Michael Saylor Warns: Onchain Proof-of-Reserves Is a Security Risk, Not a Solution

Michael Saylor, executive chairman of Strategy (formerly MicroStrategy), has delivered a sharp warning against the growing practice of publishing onchain proof-of-reserves, saying it introduces major security risks rather than strengthening trust.
Speaking on May 26 at a side event during the Bitcoin 2025 conference in Las Vegas, Saylor made his stance clear when questioned by Blockware Solutions head analyst Mitchell Askew.

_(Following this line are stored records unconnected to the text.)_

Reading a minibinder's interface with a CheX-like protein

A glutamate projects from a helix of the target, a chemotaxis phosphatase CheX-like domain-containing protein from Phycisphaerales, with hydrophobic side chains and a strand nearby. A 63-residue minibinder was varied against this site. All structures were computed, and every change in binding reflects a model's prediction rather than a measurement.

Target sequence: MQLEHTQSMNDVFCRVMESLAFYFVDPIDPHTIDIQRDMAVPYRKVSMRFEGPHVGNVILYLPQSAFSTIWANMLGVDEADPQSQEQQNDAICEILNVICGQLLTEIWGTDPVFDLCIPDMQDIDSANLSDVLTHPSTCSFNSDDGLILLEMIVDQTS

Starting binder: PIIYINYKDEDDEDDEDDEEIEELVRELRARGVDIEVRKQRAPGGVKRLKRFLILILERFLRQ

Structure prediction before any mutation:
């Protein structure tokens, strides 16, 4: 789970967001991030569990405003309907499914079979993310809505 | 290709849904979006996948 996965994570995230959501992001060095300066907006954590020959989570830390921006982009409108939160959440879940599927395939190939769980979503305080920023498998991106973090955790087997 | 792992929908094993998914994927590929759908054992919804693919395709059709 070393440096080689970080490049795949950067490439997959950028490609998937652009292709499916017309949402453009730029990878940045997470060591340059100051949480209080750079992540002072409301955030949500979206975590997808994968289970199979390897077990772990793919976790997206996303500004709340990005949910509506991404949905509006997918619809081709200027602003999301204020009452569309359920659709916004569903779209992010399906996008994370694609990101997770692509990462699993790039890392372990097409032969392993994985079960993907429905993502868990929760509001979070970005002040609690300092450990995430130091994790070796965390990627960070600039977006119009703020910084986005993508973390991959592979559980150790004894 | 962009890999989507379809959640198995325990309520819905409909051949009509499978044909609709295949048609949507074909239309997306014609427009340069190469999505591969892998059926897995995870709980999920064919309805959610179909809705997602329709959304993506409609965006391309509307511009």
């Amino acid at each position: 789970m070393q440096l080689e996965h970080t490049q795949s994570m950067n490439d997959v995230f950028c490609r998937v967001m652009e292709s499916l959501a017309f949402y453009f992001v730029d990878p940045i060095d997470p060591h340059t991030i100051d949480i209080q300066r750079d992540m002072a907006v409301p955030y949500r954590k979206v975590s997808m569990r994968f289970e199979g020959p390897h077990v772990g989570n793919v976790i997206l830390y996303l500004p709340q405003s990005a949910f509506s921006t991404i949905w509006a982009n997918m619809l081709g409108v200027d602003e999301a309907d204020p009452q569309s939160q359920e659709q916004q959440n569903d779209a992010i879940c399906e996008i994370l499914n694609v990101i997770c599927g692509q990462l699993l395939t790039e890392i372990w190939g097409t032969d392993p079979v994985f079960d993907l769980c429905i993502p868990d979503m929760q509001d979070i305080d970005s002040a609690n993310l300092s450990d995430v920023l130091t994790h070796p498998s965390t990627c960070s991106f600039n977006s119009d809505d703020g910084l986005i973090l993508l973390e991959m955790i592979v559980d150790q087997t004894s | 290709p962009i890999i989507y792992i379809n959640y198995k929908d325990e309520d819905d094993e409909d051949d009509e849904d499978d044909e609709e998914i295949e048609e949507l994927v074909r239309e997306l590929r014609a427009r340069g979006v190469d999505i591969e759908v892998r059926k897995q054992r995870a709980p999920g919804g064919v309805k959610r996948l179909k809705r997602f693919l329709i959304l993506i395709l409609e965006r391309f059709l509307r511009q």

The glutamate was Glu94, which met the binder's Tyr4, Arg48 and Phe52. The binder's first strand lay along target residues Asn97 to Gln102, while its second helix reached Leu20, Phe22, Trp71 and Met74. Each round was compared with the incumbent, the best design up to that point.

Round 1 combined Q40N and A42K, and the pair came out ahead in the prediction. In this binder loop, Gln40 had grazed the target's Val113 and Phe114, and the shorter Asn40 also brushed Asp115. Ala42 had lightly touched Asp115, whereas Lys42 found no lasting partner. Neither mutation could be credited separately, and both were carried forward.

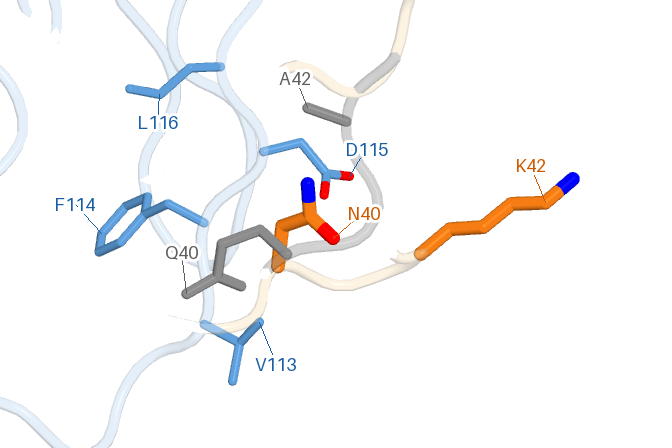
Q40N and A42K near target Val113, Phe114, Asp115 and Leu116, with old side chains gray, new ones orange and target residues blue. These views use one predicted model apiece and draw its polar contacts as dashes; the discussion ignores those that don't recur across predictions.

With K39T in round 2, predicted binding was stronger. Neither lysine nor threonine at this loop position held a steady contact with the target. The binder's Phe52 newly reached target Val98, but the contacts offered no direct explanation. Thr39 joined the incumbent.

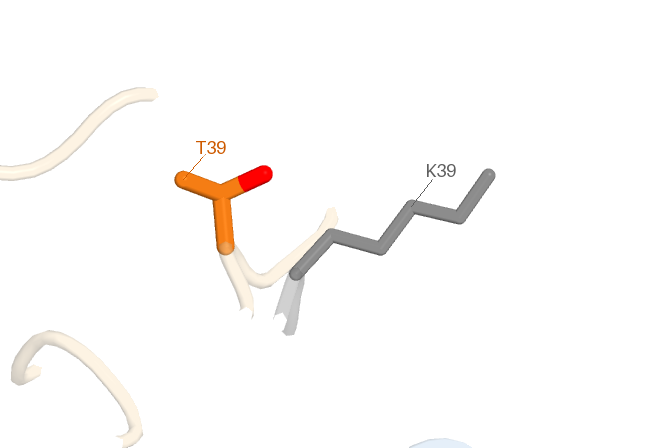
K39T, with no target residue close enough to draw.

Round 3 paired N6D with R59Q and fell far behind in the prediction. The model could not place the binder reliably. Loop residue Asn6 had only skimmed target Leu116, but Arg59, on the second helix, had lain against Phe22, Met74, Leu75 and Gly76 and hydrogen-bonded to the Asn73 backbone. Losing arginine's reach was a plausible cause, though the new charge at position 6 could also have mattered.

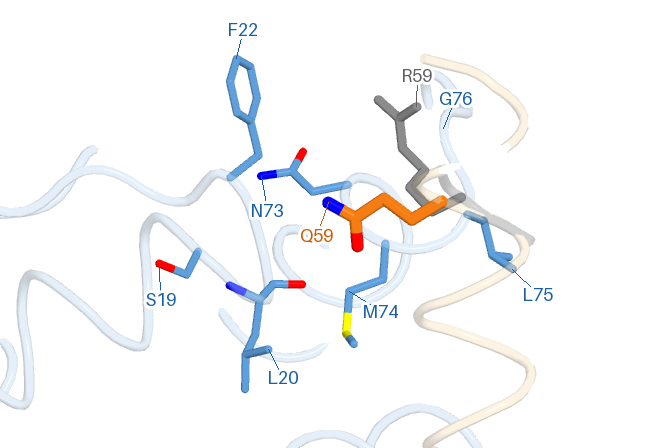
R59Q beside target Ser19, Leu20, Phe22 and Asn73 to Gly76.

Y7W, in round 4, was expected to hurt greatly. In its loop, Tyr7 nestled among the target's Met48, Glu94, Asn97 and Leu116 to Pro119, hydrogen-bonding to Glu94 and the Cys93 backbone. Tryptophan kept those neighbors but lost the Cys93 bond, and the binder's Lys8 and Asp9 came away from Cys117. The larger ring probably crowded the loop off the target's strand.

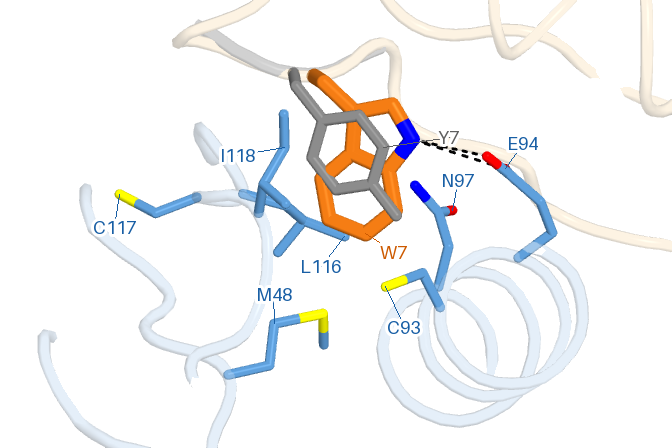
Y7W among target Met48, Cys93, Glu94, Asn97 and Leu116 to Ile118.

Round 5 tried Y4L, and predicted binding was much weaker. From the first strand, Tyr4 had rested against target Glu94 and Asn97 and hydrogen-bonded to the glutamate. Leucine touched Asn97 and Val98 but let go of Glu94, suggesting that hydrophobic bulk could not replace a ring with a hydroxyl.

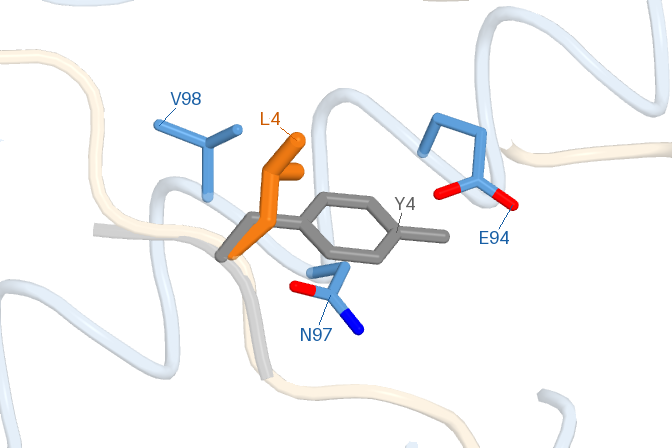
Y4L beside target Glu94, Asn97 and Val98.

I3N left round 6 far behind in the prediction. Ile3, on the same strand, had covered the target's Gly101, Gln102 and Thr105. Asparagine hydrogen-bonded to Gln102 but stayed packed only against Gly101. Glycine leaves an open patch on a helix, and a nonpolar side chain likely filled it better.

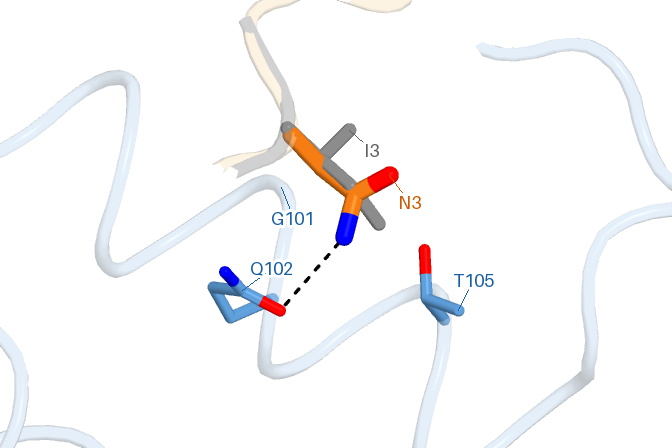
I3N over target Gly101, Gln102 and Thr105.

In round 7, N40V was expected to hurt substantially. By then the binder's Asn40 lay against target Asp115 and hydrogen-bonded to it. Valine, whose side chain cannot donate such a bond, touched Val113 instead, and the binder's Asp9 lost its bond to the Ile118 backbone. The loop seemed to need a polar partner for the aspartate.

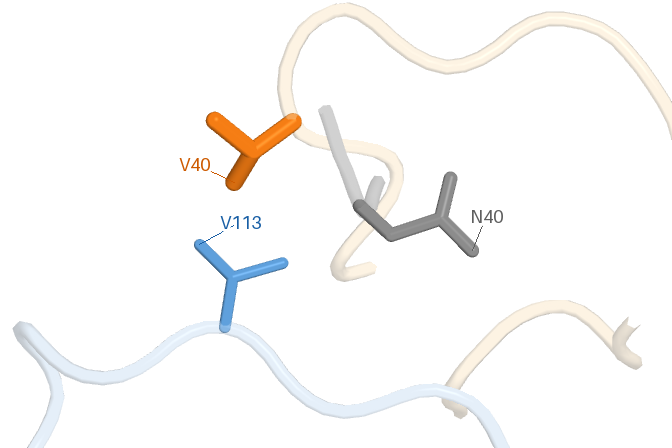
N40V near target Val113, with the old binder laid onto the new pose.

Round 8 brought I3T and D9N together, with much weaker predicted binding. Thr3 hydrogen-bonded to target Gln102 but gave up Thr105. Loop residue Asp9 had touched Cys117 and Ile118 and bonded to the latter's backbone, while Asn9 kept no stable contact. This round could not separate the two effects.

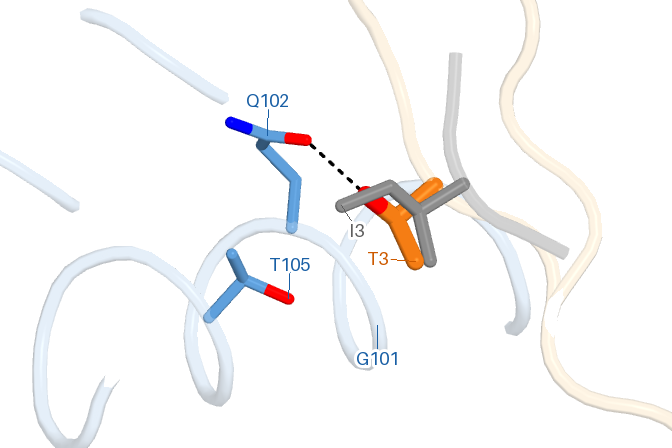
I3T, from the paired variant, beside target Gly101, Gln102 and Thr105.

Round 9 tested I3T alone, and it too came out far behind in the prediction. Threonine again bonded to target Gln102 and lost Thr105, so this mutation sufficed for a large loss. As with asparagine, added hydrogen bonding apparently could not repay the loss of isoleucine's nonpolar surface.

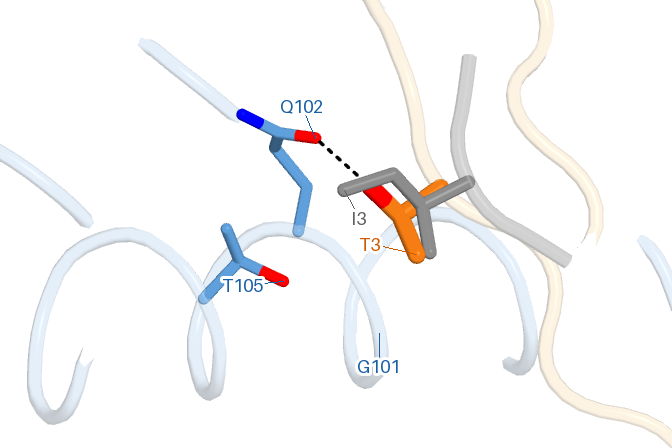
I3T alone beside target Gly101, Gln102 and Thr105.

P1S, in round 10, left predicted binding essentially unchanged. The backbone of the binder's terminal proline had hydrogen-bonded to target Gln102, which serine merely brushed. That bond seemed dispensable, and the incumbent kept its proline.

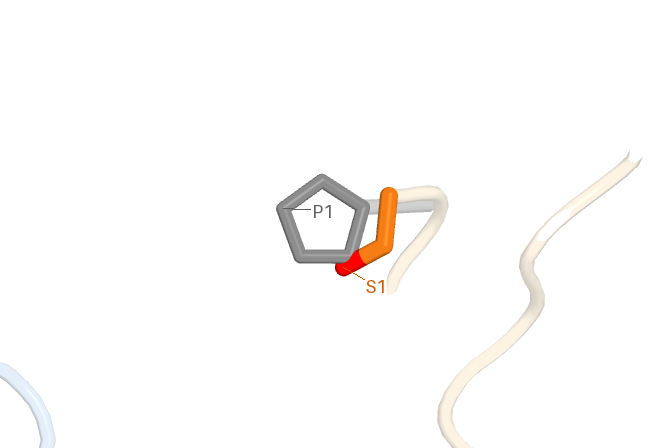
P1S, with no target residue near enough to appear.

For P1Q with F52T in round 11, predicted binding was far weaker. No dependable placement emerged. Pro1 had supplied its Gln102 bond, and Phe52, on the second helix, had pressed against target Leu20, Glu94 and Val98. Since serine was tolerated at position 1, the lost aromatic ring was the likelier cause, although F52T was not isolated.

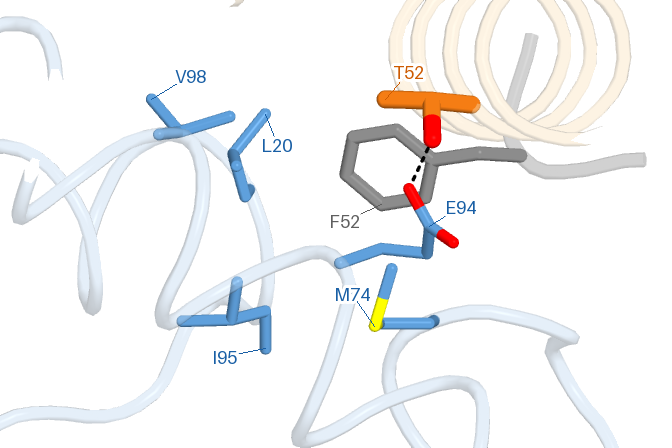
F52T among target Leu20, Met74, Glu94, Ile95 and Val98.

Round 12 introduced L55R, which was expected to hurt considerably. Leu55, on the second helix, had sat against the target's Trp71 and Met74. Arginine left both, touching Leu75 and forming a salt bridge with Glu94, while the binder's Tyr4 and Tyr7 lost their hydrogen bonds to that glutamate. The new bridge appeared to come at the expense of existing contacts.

You can see the exchange here on X (formerly Twitter):
Why Saylor Thinks Proof-of-Reserves Is a Bad Idea
When asked if Strategy plans to publish its own proof-of-reserves, Saylor sidestepped the direct question but strongly criticized the concept:
“The current, conventional way to publish proof of reserves is an insecure proof of reserves. It actually dilutes the security of the issuer, the custodians, the exchanges, and the investors. It’s not a good idea — it’s a bad idea.”
Saylor argued that disclosing wallet-level information opens institutions up to:
- Targeted cyberattacks
- Fund traceability risks
- Long-term security vulnerabilities
“No institutional-grade or enterprise security analyst would think it’s a good idea to publish all the wallet addresses such that you could be traced back and forth,” he warned.
He even added, with a bit of humor, that if you asked an AI system to list the risks of publishing wallet addresses, “it would write 50 pages of security problems.”
Source: Mitchell Askew
The Rise of Proof-of-Reserves After the FTX Collapse
Following the spectacular downfall of crypto exchange FTX in November 2022, the crypto industry saw a surge in proof-of-reserves disclosures as firms rushed to reassure customers. Exchanges, custodians, and crypto-backed exchange-traded funds (ETFs) started publishing onchain proofs to demonstrate they held sufficient reserves to cover client deposits.
Big names like:
- Binance
- Kraken
- OKX
- Bitwise
… adopted the practice as part of their transparency measures.
However, Saylor pointed out a critical blind spot: proof-of-reserves only shows what a firm holds, not what it owes. Without also disclosing liabilities, it’s easy to present a misleading picture of financial health.
Saylor’s Bitcoin Strategy and Holdings
Strategy is the largest corporate Bitcoin holder in the world, with a staggering 576,230 BTC (valued at around $62.6 million) on its balance sheet.
Other major holders include:
- MARA Holdings with 48,137 BTC
- Over 110 publicly traded companies globally, according to data from BitcoinTreasuries.NET.
Despite his firm’s heavy Bitcoin exposure, Saylor remains adamant about protecting sensitive wallet-level details.
Balancing Transparency and Security in Crypto
The industry’s push for transparency, particularly after the FTX debacle, reflects a deep desire to rebuild trust. But Saylor’s warning highlights the need for crypto companies to balance openness with operational security.
Rather than relying on raw wallet disclosures, institutions may need to explore more advanced, institutional-grade transparency solutions that don’t inadvertently put themselves at risk.